Bottle ground
Glass bottles containing messages are fascinating.
Plumber Peter Allan, 50, was cutting a hole in the floorboards of a house in Morningside, Edinburg, Scotland to service some pipes when he found underneath a whiskey bottle with a note inside.
Allan handed the bottle to the homeowner, Eilidh Stimpson, who was awestruck. She pulled at the old paper using a tweezer and plier, but the brittle note was getting ripped so she just smashed the bottle with a hammer to get it.
The note was signed and dated by two male workers and read: "James Ritchie and John Grieve laid this floor, but they did not drink the whisky. October 6th, 1887, the BBC reported.
"Whoever finds this bottle may think our dust is blowing along the road," read the note from the 135-year-old bottle.
According to the BBC, a family friend found the men's names in an 1881 census, showing they lived just a few miles away in Newington, Edinburgh.
Other discovered old bottles are shocking.

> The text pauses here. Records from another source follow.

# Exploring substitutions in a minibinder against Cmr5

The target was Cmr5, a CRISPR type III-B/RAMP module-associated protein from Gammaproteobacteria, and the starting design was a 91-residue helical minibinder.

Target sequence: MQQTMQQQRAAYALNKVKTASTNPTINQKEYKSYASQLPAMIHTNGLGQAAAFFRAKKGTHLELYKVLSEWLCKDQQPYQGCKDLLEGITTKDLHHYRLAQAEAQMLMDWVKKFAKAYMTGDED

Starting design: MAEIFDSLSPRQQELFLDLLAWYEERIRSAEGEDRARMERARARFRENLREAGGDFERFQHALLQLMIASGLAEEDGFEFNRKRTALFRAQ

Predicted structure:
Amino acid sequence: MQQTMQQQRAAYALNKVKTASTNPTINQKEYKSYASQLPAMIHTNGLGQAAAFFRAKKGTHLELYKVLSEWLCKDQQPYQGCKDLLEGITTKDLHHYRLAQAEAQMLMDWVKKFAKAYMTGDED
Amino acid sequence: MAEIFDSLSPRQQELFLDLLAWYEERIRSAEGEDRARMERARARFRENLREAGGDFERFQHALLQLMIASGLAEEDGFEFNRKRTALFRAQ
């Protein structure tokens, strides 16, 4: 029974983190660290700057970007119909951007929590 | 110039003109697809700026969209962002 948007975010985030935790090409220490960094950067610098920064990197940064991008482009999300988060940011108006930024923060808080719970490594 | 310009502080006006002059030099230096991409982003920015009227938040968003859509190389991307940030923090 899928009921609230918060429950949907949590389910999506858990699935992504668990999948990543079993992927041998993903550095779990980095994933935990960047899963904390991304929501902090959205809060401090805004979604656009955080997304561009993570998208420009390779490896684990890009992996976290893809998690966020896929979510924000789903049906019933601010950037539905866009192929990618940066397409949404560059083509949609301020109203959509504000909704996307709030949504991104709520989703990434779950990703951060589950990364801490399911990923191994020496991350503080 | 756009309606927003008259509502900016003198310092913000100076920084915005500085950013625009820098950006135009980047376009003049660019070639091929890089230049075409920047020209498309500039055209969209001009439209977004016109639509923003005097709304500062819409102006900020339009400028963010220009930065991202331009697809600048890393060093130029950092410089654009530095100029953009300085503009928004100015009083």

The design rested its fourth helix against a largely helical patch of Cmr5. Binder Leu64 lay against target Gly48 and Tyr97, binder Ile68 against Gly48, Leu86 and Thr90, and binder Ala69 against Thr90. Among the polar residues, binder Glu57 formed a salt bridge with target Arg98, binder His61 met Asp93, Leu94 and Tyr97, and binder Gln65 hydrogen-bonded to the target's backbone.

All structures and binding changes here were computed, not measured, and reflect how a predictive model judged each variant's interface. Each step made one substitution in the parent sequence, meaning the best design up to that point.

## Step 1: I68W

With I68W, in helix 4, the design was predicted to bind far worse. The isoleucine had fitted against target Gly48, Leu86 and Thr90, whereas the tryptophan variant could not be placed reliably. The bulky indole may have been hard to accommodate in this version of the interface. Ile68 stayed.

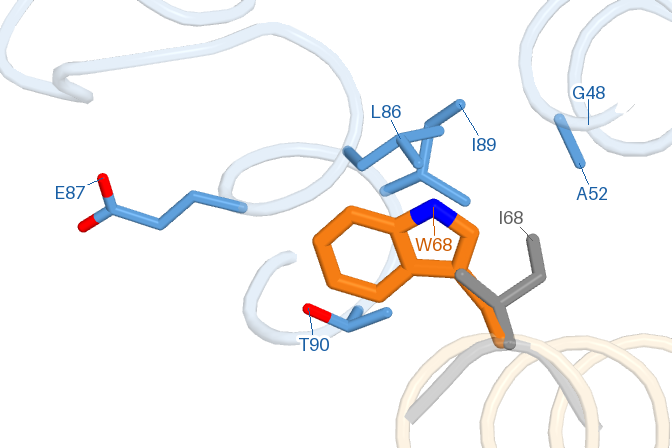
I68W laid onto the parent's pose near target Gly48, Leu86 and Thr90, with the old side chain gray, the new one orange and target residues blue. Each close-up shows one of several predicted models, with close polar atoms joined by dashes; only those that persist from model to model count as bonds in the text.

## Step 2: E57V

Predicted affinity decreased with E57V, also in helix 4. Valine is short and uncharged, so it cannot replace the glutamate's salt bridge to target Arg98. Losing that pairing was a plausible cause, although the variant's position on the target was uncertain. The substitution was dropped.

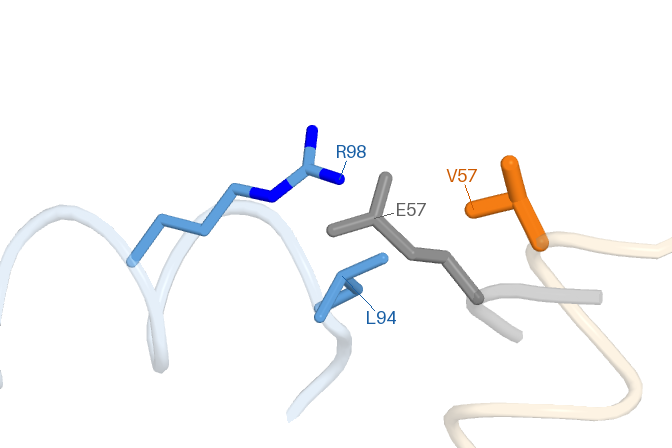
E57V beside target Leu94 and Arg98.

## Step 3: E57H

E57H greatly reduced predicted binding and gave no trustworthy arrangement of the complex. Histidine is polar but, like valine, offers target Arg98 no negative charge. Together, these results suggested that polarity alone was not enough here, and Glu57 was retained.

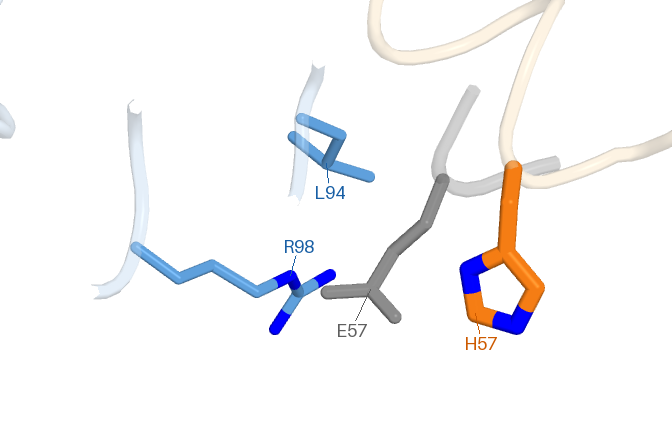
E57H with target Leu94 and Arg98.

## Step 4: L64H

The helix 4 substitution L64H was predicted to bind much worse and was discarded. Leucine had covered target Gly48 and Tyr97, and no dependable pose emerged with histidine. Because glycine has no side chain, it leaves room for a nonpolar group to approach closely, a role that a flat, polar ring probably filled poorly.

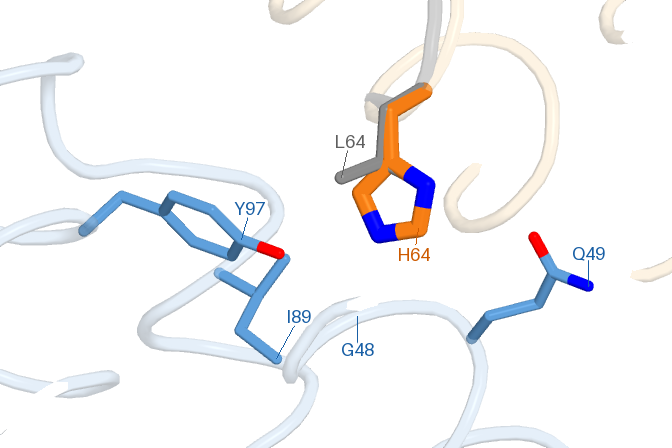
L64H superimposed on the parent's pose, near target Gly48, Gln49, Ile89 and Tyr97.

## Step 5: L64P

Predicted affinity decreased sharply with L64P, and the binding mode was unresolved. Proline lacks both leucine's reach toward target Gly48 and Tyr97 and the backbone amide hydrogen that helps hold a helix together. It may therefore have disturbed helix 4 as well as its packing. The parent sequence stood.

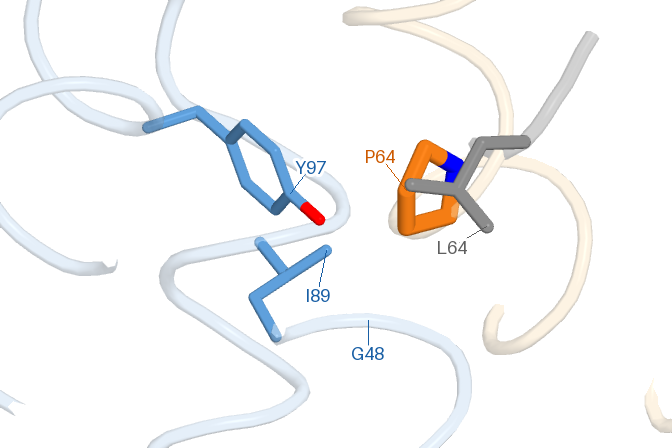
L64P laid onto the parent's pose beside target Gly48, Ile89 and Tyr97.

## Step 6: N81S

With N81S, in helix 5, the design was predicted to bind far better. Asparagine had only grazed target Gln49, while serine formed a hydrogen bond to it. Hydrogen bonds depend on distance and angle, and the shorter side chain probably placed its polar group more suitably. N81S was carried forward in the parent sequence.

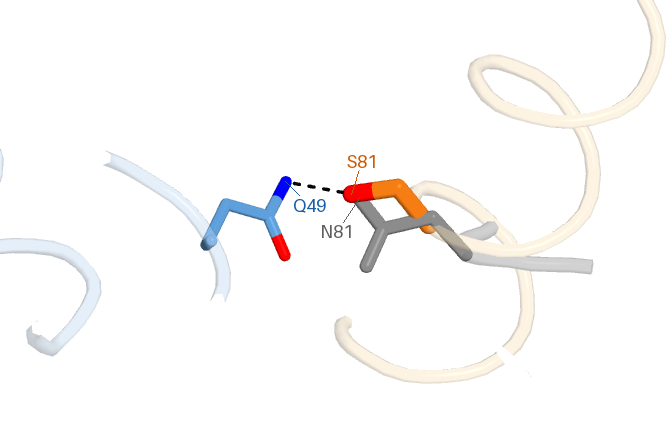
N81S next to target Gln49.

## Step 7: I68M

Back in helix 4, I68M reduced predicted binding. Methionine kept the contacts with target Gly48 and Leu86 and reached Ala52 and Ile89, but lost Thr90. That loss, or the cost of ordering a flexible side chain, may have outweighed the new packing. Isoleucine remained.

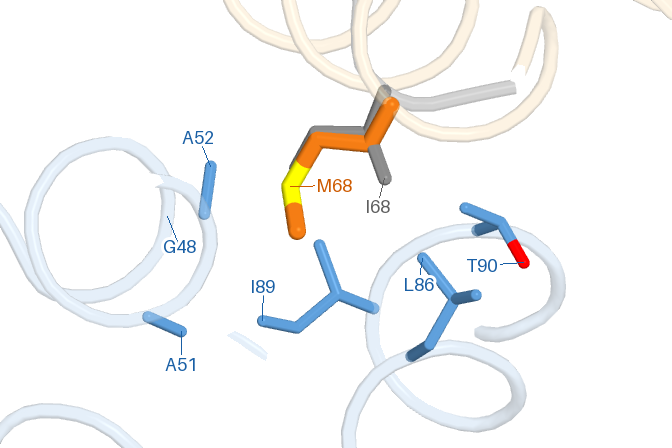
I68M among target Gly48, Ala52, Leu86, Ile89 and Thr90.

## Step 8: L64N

Some 45 half-pint clear glass bottles weighing 1.5 pounds each were found by a digger for redevelopment works at an old Victorian school in the Kingshill area of Swindon, England on 25 November.
Project manager Phil Harris called the Wiltshire police to report the milk bottle-like containers and he was asked to send photos of the find. The next thing, police were cordoning off streets around the area, residents were told to stay home and members of the army's Royal Logistics Corps arrived.

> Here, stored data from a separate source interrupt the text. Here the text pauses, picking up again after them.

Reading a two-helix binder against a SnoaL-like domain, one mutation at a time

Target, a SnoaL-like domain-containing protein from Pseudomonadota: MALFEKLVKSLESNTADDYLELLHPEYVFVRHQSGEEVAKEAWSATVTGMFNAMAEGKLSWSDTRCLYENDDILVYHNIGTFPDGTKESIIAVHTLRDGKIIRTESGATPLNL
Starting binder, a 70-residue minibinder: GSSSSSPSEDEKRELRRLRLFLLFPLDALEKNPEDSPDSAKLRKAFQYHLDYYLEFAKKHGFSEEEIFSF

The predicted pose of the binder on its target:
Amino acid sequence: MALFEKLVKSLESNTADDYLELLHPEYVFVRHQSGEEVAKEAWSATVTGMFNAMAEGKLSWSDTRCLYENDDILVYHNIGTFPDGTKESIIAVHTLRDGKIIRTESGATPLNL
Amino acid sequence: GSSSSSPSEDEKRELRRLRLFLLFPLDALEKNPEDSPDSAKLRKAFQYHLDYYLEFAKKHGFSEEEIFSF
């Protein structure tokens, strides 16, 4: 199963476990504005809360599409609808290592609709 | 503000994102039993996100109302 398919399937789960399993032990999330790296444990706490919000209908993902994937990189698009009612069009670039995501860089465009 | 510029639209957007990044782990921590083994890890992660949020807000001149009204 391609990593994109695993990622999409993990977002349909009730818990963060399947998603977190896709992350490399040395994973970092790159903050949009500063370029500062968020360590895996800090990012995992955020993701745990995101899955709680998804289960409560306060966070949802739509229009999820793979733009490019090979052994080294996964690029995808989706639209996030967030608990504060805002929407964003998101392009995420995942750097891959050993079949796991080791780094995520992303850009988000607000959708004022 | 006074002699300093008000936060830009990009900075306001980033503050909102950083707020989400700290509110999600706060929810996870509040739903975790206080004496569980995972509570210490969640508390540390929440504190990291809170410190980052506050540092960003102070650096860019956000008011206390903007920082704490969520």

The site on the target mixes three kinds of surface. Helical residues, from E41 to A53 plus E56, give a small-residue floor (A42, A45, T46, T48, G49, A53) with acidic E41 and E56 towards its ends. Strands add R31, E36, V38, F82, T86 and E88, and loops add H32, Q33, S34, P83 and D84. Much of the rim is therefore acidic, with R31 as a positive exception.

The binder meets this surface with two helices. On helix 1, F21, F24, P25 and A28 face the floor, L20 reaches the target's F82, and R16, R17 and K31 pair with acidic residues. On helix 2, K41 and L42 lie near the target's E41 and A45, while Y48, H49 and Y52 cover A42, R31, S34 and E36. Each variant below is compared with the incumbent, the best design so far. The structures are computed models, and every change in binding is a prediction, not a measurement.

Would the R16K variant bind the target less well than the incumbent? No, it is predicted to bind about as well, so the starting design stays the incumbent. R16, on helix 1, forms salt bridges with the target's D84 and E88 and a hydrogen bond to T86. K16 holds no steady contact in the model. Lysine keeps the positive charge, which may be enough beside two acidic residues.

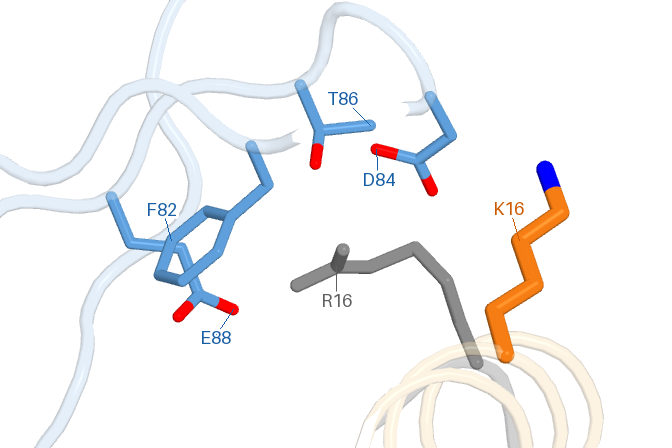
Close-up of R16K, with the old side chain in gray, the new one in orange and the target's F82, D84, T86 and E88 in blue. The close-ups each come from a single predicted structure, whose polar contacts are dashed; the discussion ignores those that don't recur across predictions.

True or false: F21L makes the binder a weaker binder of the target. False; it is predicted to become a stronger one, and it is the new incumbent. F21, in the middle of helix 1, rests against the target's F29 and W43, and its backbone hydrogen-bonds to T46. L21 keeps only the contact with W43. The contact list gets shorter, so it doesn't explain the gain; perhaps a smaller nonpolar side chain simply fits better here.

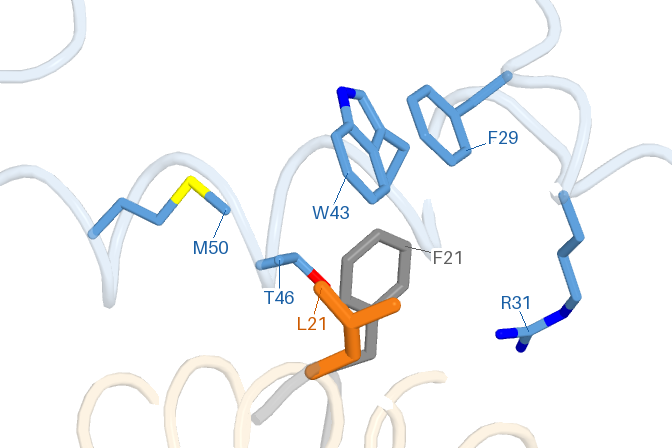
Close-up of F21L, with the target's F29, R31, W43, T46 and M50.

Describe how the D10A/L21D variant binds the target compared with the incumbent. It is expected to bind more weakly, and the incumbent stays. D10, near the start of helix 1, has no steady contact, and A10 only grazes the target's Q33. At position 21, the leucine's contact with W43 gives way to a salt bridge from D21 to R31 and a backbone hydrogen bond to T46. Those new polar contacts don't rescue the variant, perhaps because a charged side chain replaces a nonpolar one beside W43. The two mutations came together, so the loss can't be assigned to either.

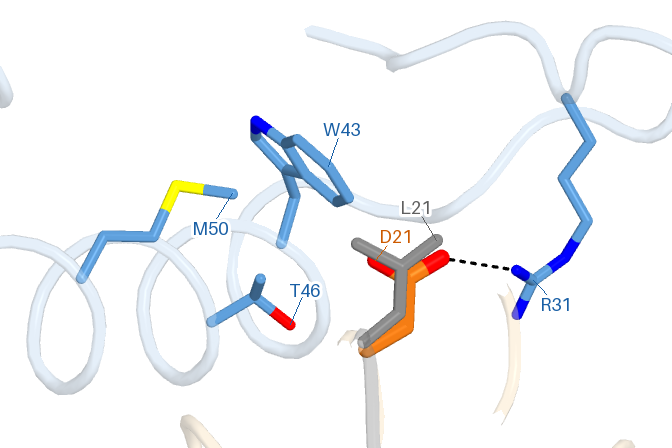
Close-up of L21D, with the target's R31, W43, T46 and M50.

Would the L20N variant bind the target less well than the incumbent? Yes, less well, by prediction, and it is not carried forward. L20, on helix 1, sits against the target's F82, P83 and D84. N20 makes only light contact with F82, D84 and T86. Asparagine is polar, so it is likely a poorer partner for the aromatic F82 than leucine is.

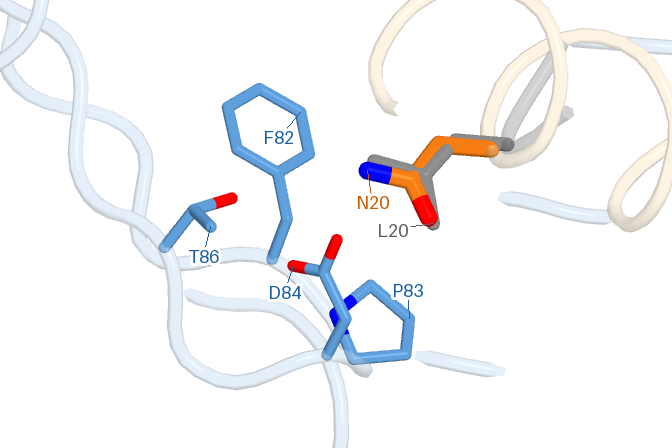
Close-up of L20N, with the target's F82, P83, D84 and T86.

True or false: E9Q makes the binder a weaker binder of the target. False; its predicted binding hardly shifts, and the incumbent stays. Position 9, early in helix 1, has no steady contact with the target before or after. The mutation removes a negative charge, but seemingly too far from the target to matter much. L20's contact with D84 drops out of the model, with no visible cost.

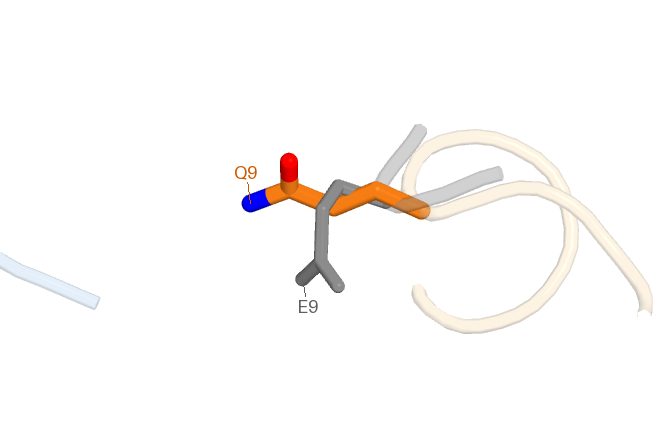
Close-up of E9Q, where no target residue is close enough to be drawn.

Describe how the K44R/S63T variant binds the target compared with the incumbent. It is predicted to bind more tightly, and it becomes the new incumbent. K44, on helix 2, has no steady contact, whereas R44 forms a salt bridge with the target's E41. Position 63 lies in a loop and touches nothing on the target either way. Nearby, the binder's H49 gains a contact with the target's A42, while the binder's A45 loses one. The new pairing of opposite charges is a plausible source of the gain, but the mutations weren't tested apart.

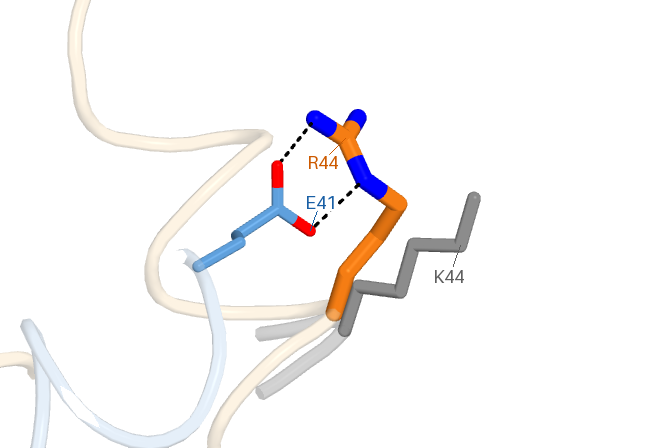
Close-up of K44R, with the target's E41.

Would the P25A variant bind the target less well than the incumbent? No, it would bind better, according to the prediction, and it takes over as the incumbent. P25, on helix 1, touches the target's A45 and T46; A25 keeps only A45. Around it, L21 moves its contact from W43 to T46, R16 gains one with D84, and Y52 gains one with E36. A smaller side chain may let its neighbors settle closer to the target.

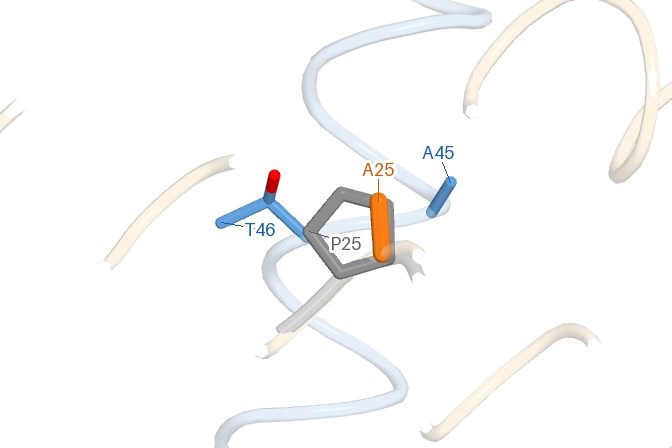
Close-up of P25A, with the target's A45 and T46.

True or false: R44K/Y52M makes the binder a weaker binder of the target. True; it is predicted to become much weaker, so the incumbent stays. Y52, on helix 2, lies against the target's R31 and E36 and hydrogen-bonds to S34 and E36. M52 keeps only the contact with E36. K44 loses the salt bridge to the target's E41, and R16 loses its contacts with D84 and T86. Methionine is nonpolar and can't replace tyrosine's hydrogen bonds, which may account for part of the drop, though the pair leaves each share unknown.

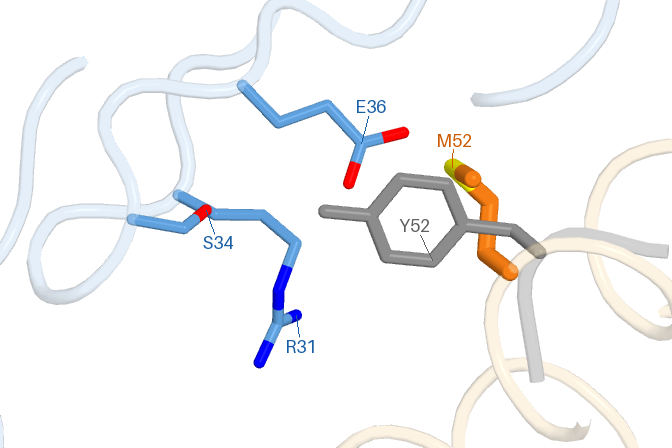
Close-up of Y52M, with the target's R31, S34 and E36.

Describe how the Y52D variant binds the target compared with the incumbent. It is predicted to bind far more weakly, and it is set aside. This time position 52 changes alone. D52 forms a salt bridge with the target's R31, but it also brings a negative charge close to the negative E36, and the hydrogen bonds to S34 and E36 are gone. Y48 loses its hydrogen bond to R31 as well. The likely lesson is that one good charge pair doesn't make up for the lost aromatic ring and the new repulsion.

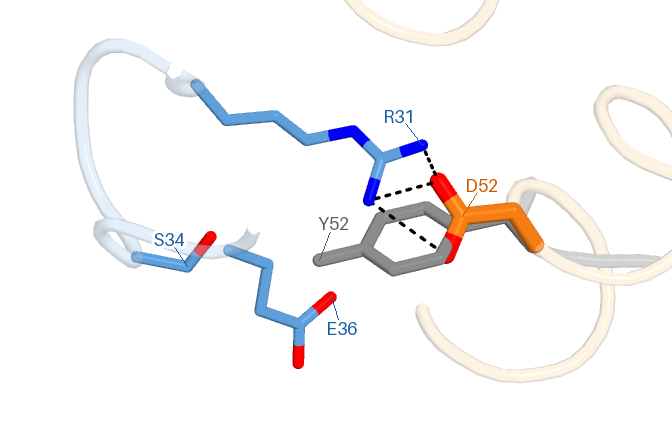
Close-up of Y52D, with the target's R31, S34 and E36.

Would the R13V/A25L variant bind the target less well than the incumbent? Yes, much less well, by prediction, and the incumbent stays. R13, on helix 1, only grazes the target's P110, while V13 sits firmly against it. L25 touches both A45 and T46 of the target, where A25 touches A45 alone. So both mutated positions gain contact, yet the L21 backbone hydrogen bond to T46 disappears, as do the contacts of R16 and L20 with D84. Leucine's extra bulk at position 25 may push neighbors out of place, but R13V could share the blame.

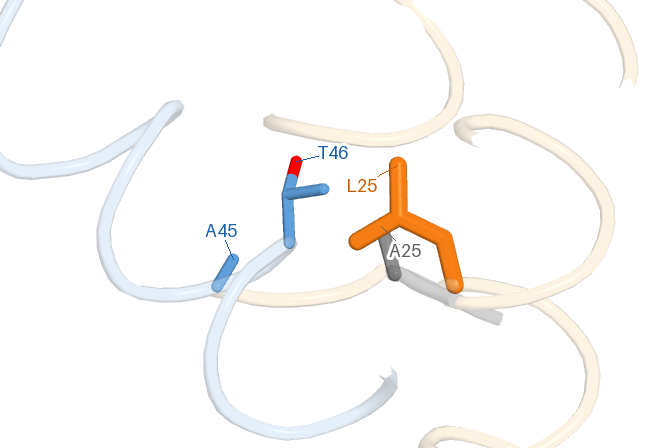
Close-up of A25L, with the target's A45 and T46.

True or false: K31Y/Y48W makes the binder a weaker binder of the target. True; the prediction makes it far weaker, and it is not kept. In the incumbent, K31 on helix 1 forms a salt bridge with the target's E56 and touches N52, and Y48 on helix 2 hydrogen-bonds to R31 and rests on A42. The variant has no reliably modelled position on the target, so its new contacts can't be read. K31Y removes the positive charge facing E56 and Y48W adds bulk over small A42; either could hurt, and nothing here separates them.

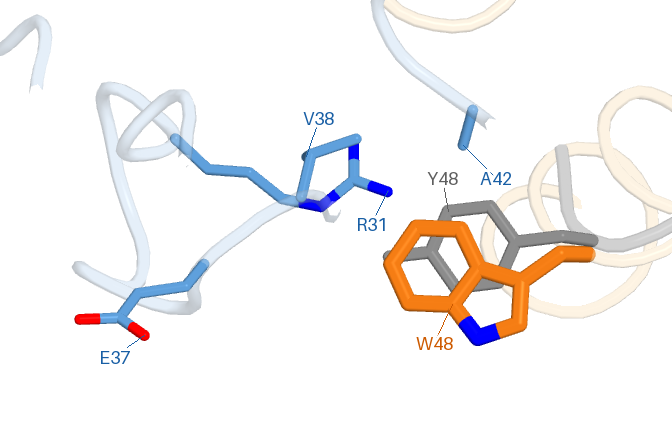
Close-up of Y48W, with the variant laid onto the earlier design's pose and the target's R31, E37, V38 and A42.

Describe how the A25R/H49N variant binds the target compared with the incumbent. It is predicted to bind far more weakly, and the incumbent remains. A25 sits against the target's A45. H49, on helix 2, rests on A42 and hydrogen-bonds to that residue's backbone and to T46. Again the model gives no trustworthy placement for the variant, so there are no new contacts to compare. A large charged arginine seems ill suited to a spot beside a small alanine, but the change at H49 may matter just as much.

The discovered bottles turned out to be phosphorous hand grenades that instantly ignite once released and their liquid contents react with air, according to Swindon Advertiser. The World War II bombs were made by the Home Guard and intended for use in the event that the UK was invaded by Nazi Germany, according to the newspaper.
A bomb disposal unit safely detonated the grenades at a central park.